Parametric study on a new leaching-absorption-mineralization cycled process of CO2 into CaCO3 based on Ca-rich purified dust

Mineralization process between CO2-rich amine solvents and Ca-rich solid wastes would be very potential for obtaining carbon-free and functional CaCO3 product with high purity. This study aimed to grasp the performance of a new leaching-absorption-mineralization (LAM) cycled process, in which amines acted as both absorbent for gas mixture with low CO2 concentration and leaching agent of Ca2+ out from Ca-containing solid wastes. Different parameters affecting this LAM cycled process were investigated and the properties of mineralized products were characterized in detail. The results showed that 3 mol/L TEA exhibited an excellent capability in Ca2+ leaching out from Ca-rich purified dust, and Ca2+ concentration in leachate appeared a positive relationship with TEA concentration, solid-to-liquid ratio and leaching time.

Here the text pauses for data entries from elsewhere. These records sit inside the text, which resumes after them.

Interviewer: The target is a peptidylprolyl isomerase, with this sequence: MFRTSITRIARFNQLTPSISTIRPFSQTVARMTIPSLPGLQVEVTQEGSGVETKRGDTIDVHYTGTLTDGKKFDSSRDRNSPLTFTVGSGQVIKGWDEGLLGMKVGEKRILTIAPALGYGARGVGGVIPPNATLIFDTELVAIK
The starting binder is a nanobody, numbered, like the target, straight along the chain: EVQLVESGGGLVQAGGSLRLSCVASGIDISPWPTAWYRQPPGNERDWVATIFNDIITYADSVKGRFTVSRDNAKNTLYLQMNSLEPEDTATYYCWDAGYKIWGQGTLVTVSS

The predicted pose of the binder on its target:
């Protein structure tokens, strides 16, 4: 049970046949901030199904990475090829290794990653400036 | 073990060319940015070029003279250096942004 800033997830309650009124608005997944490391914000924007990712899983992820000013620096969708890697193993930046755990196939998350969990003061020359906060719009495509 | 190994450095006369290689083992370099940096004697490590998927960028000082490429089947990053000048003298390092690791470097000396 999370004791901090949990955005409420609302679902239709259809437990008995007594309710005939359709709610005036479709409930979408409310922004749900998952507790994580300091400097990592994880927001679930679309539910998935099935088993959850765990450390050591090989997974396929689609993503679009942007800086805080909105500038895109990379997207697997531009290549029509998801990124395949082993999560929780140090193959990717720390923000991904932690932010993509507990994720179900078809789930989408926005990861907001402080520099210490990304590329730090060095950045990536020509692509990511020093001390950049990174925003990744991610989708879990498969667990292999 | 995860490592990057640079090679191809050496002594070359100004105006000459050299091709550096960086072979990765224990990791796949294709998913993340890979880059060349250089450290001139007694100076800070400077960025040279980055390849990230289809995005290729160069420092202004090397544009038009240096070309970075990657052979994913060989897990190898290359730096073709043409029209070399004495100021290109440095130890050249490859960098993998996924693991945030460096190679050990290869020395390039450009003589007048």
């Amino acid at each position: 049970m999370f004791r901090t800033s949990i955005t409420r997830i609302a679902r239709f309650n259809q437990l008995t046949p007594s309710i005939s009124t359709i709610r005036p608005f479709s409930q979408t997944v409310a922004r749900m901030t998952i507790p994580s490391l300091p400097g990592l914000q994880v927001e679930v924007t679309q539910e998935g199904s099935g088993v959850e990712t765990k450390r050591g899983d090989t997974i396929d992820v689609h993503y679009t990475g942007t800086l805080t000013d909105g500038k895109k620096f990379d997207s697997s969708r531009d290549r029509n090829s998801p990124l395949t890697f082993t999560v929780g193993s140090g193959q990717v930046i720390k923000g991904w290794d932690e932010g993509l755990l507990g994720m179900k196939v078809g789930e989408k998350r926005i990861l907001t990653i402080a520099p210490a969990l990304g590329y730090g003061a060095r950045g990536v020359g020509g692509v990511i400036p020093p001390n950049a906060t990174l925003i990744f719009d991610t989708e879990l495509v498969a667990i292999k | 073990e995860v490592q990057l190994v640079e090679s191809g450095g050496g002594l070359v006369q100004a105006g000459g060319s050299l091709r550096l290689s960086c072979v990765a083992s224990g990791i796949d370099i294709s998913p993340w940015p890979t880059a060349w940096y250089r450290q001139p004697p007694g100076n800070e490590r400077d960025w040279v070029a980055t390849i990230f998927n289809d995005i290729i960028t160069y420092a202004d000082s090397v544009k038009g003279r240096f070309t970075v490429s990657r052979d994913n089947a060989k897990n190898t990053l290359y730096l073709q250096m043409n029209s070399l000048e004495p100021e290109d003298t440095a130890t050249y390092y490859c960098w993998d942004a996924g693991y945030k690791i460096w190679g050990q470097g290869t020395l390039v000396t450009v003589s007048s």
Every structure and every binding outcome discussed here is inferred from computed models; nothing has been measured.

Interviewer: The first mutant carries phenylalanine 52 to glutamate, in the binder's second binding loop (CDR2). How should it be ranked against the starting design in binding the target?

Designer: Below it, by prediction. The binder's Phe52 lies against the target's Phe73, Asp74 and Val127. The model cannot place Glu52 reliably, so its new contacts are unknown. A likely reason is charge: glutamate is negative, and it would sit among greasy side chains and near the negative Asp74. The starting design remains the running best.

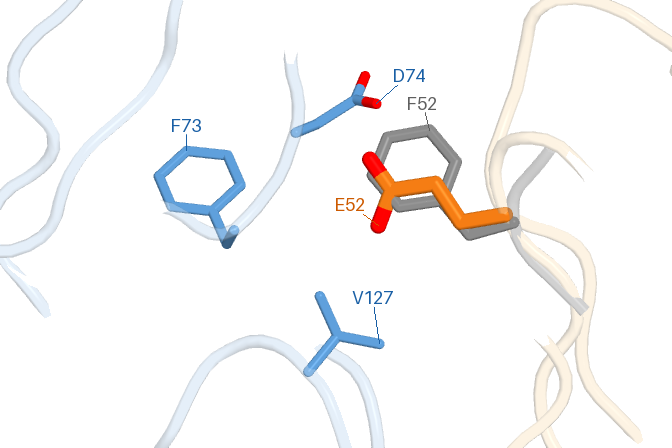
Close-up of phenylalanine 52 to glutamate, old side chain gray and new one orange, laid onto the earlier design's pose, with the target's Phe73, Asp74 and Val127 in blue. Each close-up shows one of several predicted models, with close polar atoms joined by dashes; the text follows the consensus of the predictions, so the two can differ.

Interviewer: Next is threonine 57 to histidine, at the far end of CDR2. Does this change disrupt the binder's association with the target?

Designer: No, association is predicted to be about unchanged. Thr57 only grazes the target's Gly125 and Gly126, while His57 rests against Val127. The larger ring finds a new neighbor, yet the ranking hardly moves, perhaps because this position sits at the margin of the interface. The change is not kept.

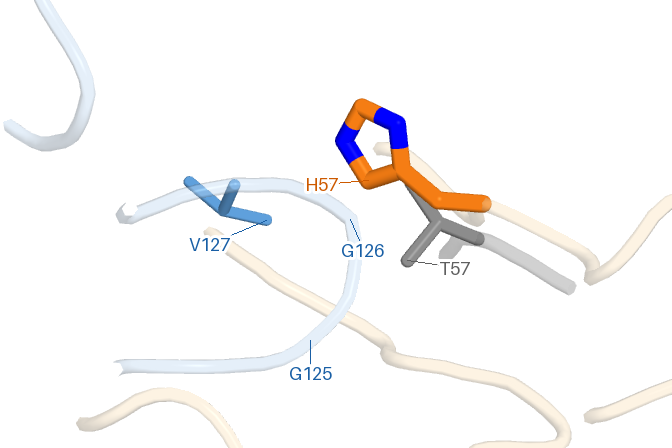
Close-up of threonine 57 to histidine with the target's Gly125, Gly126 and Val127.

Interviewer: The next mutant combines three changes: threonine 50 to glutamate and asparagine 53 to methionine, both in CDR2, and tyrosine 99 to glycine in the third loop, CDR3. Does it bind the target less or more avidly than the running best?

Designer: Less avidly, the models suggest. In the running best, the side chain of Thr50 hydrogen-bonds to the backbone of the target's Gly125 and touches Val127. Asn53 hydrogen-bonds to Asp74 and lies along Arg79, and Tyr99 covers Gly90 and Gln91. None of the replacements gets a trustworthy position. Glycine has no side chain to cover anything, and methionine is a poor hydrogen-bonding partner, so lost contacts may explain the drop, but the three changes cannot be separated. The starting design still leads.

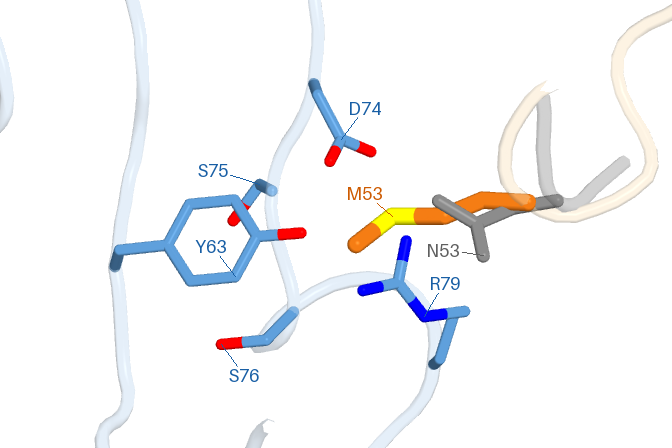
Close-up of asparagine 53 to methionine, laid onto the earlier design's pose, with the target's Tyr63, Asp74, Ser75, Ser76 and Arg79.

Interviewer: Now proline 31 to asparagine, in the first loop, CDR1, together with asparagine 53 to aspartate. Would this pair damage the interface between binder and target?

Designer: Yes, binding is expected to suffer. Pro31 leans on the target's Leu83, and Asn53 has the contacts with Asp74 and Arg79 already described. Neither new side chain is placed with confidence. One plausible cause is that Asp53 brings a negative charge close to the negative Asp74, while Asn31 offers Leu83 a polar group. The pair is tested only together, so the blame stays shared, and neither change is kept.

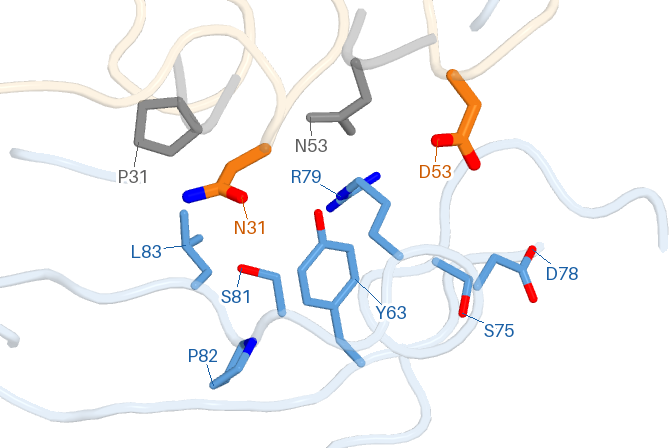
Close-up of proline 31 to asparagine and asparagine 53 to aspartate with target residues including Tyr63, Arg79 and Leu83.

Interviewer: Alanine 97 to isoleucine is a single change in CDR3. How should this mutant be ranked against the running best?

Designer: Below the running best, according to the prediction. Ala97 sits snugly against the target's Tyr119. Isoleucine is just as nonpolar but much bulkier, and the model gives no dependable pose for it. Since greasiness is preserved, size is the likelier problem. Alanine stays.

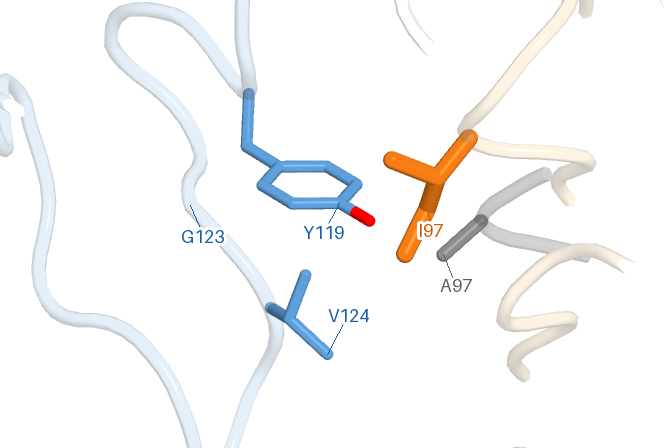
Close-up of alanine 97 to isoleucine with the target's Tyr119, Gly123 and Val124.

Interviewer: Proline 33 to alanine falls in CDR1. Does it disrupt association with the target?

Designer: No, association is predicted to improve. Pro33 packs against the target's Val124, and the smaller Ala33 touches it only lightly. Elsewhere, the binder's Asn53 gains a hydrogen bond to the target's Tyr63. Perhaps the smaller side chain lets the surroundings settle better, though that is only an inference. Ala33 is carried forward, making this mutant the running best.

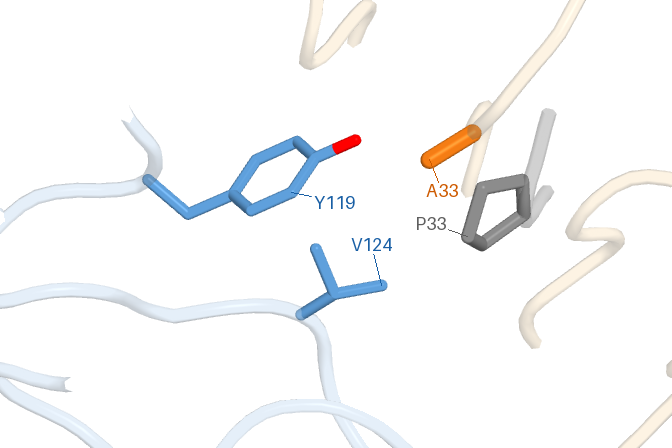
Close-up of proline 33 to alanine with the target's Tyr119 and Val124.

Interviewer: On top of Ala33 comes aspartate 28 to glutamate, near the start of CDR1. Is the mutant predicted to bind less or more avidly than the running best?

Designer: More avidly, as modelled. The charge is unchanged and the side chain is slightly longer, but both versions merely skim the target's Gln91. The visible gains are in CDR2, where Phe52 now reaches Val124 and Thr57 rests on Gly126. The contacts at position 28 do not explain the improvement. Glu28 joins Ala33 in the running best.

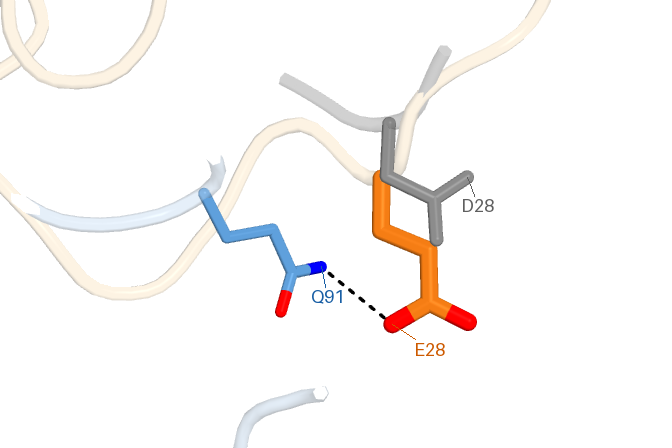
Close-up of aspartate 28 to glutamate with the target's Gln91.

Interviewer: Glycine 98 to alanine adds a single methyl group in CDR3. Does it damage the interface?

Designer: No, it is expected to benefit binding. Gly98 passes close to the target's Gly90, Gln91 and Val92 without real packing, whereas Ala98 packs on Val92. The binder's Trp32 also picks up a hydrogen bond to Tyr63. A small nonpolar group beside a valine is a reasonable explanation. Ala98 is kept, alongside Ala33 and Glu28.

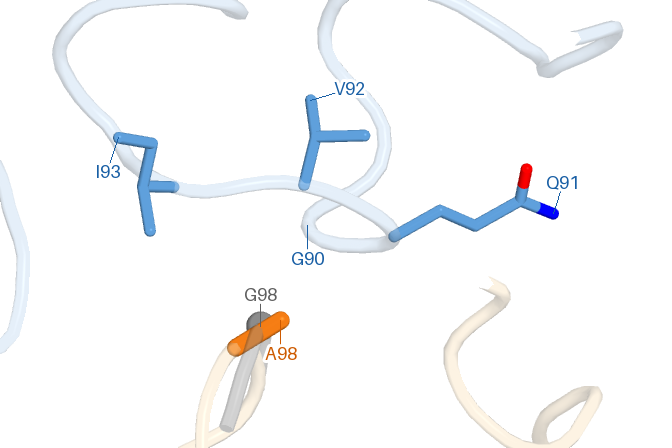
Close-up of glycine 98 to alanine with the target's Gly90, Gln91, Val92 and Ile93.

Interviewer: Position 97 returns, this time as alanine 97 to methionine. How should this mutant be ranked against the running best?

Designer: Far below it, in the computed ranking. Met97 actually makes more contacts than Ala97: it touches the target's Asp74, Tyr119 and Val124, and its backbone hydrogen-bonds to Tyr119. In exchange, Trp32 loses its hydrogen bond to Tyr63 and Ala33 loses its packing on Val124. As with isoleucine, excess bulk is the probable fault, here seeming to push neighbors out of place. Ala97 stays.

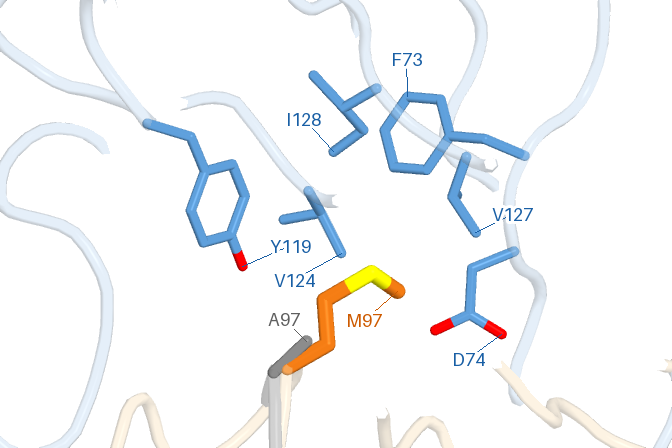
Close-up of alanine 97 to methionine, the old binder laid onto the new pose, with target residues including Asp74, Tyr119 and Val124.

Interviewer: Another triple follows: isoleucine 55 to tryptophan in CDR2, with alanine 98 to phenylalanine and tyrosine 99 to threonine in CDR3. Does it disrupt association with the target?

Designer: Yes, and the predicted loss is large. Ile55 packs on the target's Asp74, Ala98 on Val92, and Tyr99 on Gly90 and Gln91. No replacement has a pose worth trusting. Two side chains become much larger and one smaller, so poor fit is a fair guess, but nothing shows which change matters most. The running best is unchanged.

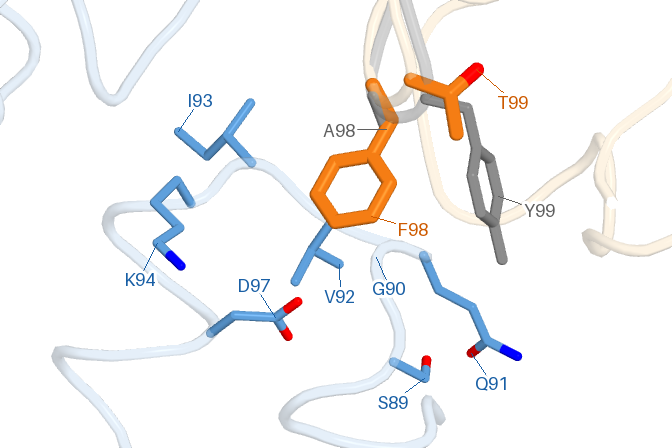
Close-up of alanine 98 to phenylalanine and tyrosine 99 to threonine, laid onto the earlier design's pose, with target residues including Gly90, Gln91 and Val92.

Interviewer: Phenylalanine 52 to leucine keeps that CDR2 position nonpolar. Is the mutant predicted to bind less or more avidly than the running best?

With the help of 30 % additives (HCl, NH4Cl and CH3COOH), Ca2+ concentration in 3 mol/L TEA leachate was enhanced by more than double times. The volume ratio of CO2-rich solvent to Ca2+-rich leachate played a significant role in product yields and the size of mineralized crystals. The pure CaCO3 yield was significantly increased at a bigger volume ratio or a higher adding proportion of additive. When 30 % CH3COOH was added into 3 mol/L TEA, most of mineralized product existed as vaterite, and its total yield reached up to be the maximum value of 530.96 g/kg. After completing the fifth cycle, in comparison with fresh TEA, Ca2+ leaching efficiency and CO2 absorption load of recycled 3 mol/L TEA was decreased by about 18.78% and 12.53%, respectively. The regulation in size and morphology of CaCO3 crystal can be achieved by flexibly changing the volume ratio during LAM cycled process.